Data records
:::::
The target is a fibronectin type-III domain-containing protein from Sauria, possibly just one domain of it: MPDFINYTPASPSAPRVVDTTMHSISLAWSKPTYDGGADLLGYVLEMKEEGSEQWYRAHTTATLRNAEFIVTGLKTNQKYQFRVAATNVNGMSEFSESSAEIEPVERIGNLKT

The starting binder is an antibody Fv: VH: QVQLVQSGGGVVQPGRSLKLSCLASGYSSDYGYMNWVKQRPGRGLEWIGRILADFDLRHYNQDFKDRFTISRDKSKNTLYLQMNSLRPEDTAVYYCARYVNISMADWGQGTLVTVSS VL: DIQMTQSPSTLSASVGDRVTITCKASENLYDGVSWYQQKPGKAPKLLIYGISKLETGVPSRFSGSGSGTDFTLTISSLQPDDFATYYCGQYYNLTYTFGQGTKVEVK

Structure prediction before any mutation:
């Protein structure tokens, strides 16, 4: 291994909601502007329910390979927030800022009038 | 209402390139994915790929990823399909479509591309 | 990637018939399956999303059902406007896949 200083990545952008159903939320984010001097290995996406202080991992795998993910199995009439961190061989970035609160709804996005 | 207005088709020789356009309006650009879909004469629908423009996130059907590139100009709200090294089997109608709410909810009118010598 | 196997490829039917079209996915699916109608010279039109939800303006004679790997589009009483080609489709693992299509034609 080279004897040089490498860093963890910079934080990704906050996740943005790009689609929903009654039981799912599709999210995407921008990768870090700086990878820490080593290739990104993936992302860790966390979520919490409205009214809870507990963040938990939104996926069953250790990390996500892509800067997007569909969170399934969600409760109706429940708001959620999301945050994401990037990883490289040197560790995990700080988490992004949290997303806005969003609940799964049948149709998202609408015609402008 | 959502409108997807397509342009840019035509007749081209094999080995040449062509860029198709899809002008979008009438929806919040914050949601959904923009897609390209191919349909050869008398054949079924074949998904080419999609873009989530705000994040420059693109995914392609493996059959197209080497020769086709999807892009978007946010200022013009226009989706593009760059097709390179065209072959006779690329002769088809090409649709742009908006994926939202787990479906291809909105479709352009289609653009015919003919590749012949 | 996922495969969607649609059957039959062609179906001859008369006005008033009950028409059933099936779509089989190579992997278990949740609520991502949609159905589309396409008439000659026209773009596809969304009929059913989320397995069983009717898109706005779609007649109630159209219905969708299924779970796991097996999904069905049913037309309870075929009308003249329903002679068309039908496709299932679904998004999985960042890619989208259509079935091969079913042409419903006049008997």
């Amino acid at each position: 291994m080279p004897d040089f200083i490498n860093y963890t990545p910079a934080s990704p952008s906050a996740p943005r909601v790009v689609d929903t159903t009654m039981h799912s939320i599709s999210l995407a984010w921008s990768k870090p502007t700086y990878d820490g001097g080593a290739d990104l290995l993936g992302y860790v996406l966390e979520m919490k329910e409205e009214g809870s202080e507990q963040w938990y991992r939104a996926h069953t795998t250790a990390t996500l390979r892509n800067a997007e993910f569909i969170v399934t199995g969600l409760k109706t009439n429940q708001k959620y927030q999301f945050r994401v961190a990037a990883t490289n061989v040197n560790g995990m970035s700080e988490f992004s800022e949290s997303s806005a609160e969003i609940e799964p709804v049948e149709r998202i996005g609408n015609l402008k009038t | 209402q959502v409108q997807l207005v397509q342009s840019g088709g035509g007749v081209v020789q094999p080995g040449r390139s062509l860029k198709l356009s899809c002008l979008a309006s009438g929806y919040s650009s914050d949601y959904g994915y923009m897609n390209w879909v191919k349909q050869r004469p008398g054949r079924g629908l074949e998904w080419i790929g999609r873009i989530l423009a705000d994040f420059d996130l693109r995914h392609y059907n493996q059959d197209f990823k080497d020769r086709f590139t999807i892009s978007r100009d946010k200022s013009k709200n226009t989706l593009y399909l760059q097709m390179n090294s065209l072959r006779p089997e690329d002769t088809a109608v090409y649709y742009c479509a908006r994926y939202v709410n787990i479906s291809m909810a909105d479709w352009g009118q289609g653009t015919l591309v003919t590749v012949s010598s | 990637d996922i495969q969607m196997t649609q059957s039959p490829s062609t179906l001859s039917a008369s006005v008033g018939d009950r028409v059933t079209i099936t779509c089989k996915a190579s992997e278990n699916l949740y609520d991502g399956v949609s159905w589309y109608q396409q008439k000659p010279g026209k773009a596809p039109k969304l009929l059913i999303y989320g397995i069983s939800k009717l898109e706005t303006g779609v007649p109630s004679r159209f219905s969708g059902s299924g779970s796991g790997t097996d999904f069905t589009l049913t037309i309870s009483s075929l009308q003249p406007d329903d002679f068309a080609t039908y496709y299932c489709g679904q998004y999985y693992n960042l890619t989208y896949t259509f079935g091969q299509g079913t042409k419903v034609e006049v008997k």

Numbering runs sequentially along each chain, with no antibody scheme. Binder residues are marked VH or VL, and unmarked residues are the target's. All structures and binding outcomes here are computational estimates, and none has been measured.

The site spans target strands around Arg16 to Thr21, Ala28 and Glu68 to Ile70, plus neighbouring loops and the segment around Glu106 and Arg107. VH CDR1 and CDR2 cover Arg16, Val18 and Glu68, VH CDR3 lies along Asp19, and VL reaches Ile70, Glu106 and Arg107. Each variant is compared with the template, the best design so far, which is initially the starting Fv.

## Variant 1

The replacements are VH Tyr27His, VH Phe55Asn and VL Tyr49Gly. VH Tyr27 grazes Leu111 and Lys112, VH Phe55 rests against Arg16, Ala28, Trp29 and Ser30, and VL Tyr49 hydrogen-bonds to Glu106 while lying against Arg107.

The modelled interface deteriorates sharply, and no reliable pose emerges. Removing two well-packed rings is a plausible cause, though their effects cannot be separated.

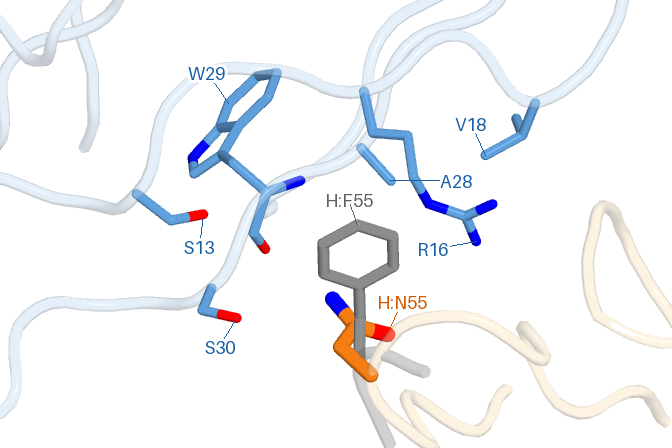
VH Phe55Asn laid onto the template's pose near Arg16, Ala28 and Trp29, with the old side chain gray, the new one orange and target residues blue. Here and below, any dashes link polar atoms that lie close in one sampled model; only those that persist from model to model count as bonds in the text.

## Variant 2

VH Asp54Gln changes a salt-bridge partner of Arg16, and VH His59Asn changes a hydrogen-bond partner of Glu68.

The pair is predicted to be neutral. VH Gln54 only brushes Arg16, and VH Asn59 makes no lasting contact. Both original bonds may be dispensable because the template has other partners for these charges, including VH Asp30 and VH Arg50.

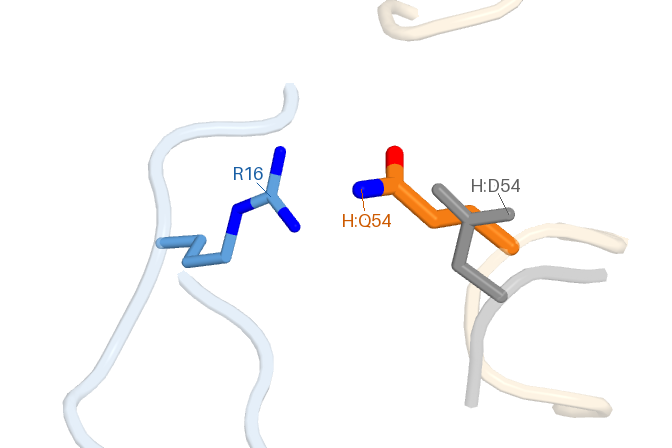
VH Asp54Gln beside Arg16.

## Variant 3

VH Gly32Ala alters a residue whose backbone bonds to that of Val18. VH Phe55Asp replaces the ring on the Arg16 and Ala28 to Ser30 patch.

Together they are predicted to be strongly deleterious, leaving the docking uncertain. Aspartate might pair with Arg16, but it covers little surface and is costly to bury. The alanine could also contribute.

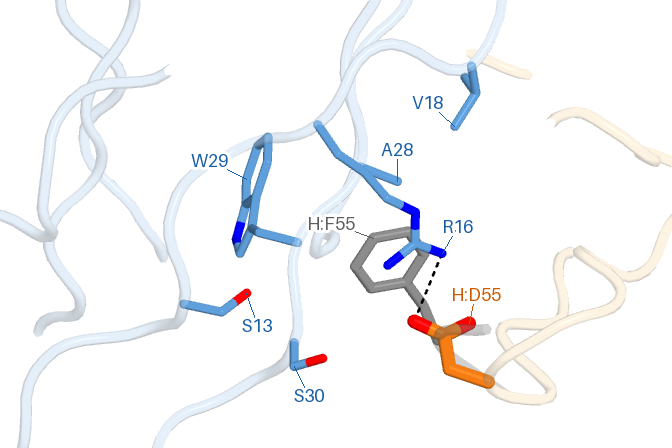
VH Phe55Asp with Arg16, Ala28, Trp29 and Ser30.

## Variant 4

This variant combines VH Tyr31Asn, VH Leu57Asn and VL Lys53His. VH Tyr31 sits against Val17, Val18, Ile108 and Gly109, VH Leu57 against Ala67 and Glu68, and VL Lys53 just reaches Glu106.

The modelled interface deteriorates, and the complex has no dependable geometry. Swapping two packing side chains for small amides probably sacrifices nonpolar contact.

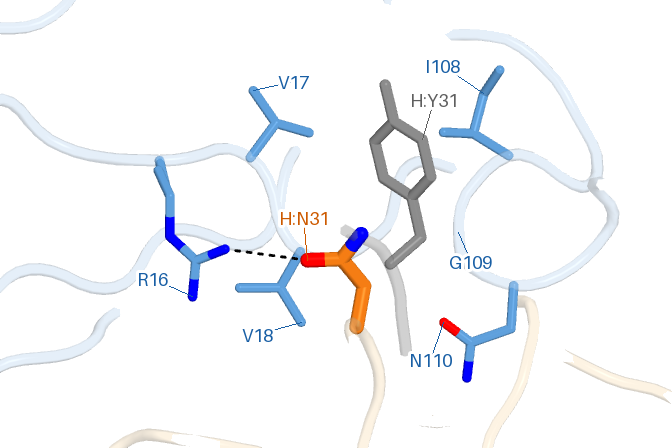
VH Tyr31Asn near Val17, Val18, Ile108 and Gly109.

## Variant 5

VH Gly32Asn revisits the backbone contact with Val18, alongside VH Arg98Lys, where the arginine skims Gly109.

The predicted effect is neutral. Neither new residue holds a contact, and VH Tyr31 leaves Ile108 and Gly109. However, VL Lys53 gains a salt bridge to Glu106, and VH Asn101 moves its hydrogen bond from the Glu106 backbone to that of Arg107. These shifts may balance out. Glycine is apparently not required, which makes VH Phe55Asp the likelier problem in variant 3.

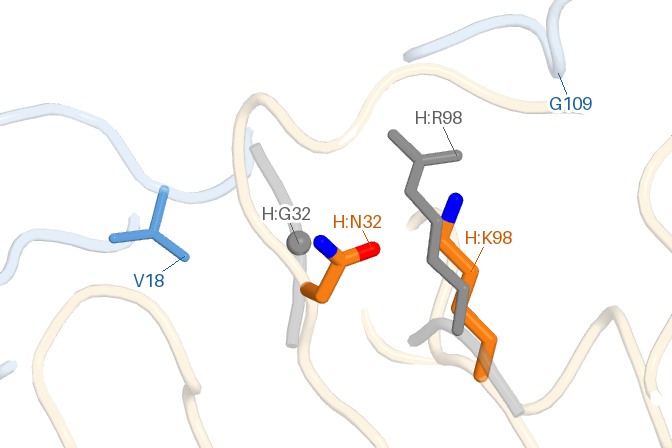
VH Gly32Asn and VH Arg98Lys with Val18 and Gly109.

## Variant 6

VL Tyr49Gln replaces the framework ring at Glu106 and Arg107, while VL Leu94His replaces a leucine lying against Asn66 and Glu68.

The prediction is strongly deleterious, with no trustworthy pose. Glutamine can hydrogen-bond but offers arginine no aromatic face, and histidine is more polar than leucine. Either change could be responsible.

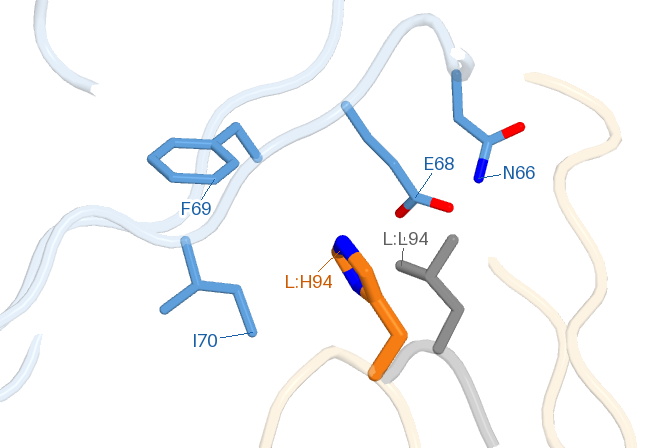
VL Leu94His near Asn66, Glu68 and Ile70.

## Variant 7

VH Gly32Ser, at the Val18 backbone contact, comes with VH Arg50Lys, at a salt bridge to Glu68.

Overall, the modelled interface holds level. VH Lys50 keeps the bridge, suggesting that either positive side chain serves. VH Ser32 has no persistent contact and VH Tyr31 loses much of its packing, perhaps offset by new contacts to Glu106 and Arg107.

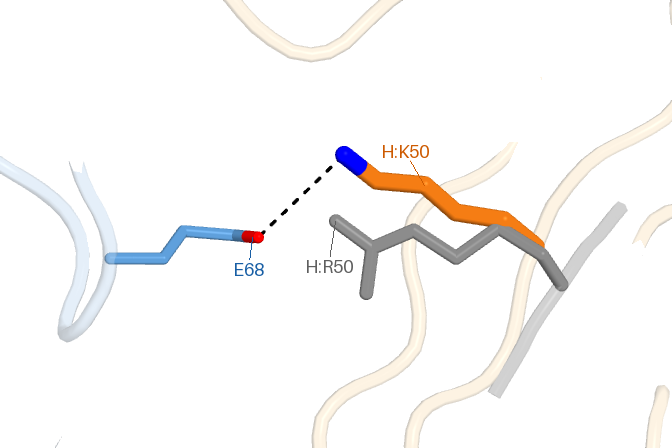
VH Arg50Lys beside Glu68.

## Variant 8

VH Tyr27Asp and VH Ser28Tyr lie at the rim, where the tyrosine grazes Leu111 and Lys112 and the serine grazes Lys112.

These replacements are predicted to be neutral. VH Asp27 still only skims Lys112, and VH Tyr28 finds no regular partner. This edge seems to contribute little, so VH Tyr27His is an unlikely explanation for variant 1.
:::::
● **WORK TO BE COMPLETED**
I'd like the lines above repeated exactly, from the one that contains "Numbering runs sequentially" through the one that contains "VH Asp54Gln changes", with no pictures.

● **TASK RESULT**
Numbering runs sequentially along each chain, with no antibody scheme. Binder residues are marked VH or VL, and unmarked residues are the target's. All structures and binding outcomes here are computational estimates, and none has been measured.

The site spans target strands around Arg16 to Thr21, Ala28 and Glu68 to Ile70, plus neighbouring loops and the segment around Glu106 and Arg107. VH CDR1 and CDR2 cover Arg16, Val18 and Glu68, VH CDR3 lies along Asp19, and VL reaches Ile70, Glu106 and Arg107. Each variant is compared with the template, the best design so far, which is initially the starting Fv.

## Variant 1

The replacements are VH Tyr27His, VH Phe55Asn and VL Tyr49Gly. VH Tyr27 grazes Leu111 and Lys112, VH Phe55 rests against Arg16, Ala28, Trp29 and Ser30, and VL Tyr49 hydrogen-bonds to Glu106 while lying against Arg107.

The modelled interface deteriorates sharply, and no reliable pose emerges. Removing two well-packed rings is a plausible cause, though their effects cannot be separated.

VH Phe55Asn laid onto the template's pose near Arg16, Ala28 and Trp29, with the old side chain gray, the new one orange and target residues blue. Here and below, any dashes link polar atoms that lie close in one sampled model; only those that persist from model to model count as bonds in the text.

## Variant 2

VH Asp54Gln changes a salt-bridge partner of Arg16, and VH His59Asn changes a hydrogen-bond partner of Glu68.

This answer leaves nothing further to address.